On the other side of things, I read In Cold Blood and had no desire to be home alone or out in the country by myself for weeks, Heart-Shaped Box certainly shook me up, and more than a few of Stephen King’s works have taken my mind down never-before-explored and not entirely comfortable paths. As with many romance readers, I’ve also enjoyed the very chilling Rebecca, though when one thinks about the nameless heroine’s fate, it’s not one to sweep one off one’s feet. As you can probably guess from my tone, I did enjoy these books, but I can’t say I found them romantic. At times, I’ve wondered if the need for an HEA is what keeps the horror and dark fantasy I’ve read from having much by way of a well-developed romance. However, I’ve read plenty of good books where the main characters find safety and what appears to be a happily (or at least hopefully) ever after in the end, so an upbeat ending alone certainly isn’t enough to rid a book of its genuine creepiness.
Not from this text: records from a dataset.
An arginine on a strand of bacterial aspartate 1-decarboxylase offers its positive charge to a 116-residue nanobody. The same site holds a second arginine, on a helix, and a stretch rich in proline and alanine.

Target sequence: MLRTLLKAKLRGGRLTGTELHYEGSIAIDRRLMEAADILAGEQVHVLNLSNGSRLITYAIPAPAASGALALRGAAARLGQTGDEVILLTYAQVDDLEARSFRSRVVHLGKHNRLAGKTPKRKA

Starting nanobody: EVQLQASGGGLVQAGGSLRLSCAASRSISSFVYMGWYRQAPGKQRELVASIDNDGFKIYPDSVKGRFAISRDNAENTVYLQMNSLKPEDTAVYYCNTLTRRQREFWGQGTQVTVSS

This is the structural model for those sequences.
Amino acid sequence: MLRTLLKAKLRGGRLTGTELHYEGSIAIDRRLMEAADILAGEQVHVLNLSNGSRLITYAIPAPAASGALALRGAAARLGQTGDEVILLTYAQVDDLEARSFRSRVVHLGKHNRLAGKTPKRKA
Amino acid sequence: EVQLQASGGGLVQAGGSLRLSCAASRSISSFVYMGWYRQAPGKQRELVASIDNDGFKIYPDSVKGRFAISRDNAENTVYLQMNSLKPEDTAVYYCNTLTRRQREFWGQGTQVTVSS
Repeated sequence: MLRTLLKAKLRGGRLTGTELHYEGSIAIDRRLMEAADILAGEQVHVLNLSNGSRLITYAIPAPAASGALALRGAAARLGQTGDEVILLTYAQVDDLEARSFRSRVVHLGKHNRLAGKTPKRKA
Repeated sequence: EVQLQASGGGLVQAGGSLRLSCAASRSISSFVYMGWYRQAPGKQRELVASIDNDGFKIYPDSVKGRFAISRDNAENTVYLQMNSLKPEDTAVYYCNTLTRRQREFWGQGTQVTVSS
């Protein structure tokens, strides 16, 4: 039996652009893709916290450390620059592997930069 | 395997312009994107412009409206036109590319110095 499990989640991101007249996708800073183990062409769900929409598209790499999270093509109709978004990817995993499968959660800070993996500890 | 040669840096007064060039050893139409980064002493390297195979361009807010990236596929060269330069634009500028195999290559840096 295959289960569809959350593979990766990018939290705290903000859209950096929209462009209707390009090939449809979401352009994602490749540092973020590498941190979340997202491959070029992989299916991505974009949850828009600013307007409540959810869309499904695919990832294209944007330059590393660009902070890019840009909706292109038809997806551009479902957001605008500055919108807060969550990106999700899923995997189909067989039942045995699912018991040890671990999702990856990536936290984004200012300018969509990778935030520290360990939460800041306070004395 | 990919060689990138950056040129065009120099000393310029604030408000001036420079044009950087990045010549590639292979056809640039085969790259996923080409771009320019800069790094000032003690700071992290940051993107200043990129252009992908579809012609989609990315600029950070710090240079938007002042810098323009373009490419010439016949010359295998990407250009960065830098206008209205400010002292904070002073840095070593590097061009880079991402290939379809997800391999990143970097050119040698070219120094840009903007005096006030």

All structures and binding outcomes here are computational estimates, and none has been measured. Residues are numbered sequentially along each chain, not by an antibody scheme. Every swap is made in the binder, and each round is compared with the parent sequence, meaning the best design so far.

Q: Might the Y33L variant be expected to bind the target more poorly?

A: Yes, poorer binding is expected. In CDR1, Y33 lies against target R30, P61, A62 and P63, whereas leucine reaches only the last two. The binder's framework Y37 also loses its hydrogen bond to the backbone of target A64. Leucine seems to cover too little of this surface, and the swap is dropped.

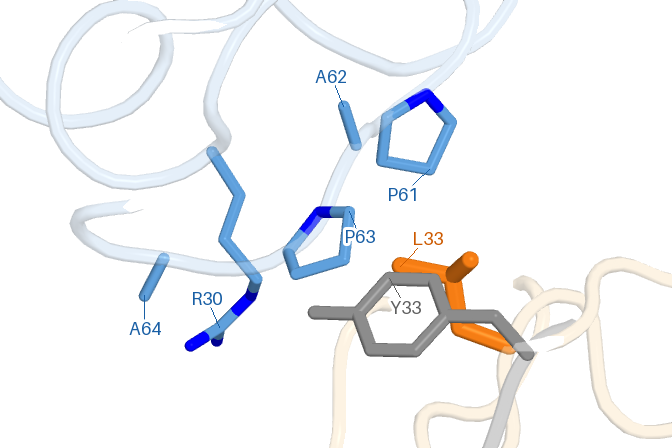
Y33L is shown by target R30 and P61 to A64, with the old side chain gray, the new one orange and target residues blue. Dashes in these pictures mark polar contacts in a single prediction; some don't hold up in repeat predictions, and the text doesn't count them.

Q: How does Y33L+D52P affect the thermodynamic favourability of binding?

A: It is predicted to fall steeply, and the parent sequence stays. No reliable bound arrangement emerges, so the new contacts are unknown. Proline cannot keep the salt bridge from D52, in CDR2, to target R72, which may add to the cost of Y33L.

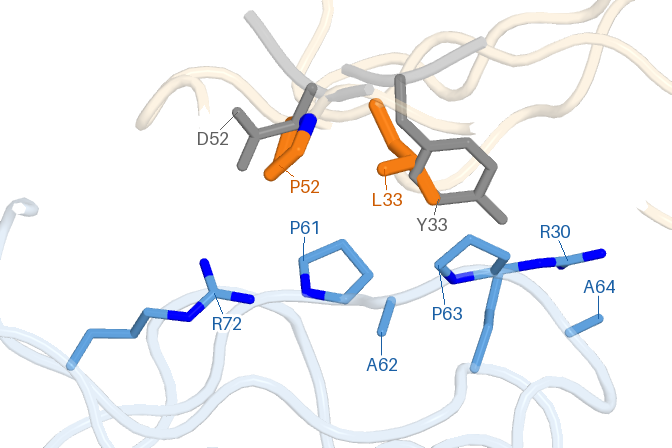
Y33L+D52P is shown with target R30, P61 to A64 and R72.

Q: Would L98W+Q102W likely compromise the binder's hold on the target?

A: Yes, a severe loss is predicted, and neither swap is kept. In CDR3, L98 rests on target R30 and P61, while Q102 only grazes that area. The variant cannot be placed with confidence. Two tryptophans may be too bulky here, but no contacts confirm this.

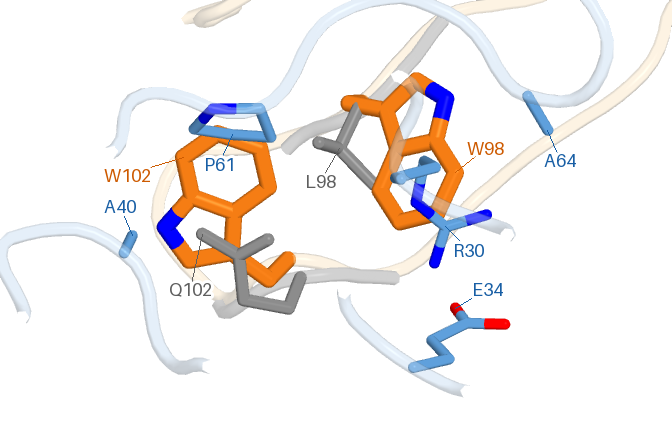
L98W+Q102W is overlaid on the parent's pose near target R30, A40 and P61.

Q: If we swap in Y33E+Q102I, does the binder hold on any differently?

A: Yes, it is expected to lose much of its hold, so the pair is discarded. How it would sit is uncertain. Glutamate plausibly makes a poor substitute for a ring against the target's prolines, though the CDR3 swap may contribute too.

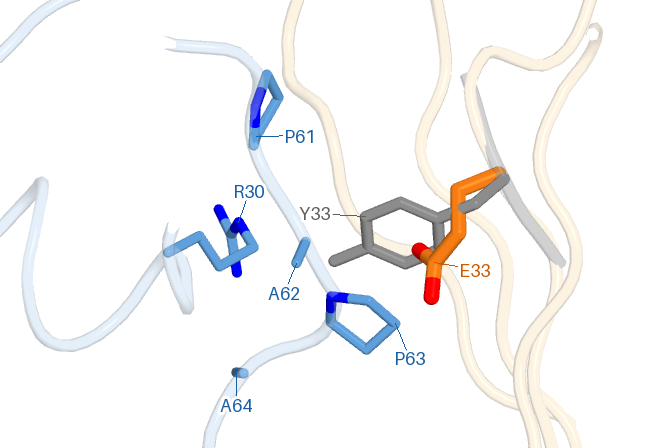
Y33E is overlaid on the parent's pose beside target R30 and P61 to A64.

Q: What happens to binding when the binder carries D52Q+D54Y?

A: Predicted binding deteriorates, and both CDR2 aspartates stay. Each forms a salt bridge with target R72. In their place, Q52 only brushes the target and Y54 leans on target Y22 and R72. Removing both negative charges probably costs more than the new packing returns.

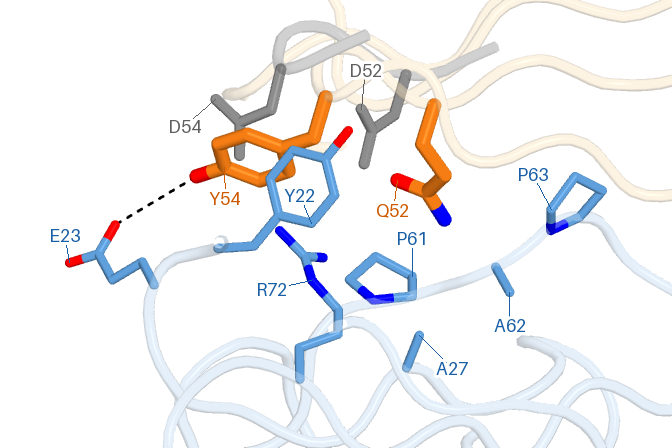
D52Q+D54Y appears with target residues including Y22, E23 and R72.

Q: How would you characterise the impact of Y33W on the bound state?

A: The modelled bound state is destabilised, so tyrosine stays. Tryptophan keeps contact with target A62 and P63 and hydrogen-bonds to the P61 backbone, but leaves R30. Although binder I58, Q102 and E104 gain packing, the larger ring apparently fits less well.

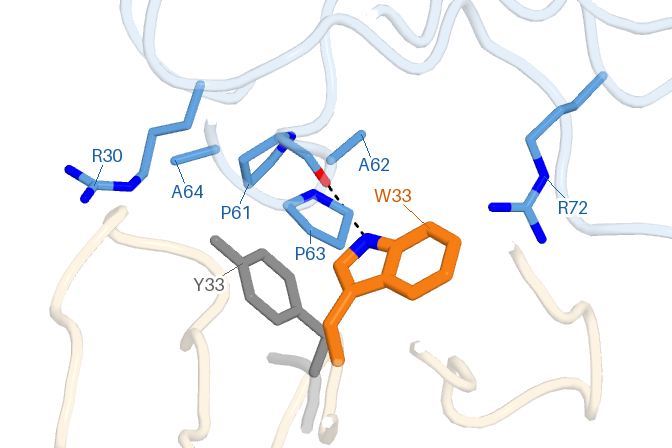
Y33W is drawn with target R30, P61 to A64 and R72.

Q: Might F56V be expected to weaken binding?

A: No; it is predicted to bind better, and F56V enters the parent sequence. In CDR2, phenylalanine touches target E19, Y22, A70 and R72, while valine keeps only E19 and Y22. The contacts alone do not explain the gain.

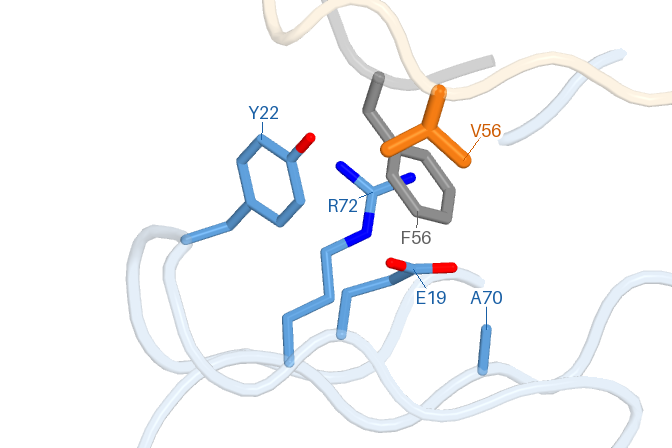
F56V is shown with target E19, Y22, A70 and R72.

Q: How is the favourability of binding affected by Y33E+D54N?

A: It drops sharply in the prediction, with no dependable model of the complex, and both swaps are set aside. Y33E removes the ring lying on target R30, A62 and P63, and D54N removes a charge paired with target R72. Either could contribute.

So, what am I looking for? I’d love to see the best elements of romance and horror combined if such a thing exists. I’d love to read something otherworldly where neither the romance nor the horror gets short shrift. I want a romance to move me, and I want an element of the supernatural that really is spooky. Devising lists of paranormals or ghost stories that feel romantic is pretty easy, and I can come up with a decent-sized list of spooky reads. Coming up with even one good read that is romantic while still having some genuinely scary moments eludes me.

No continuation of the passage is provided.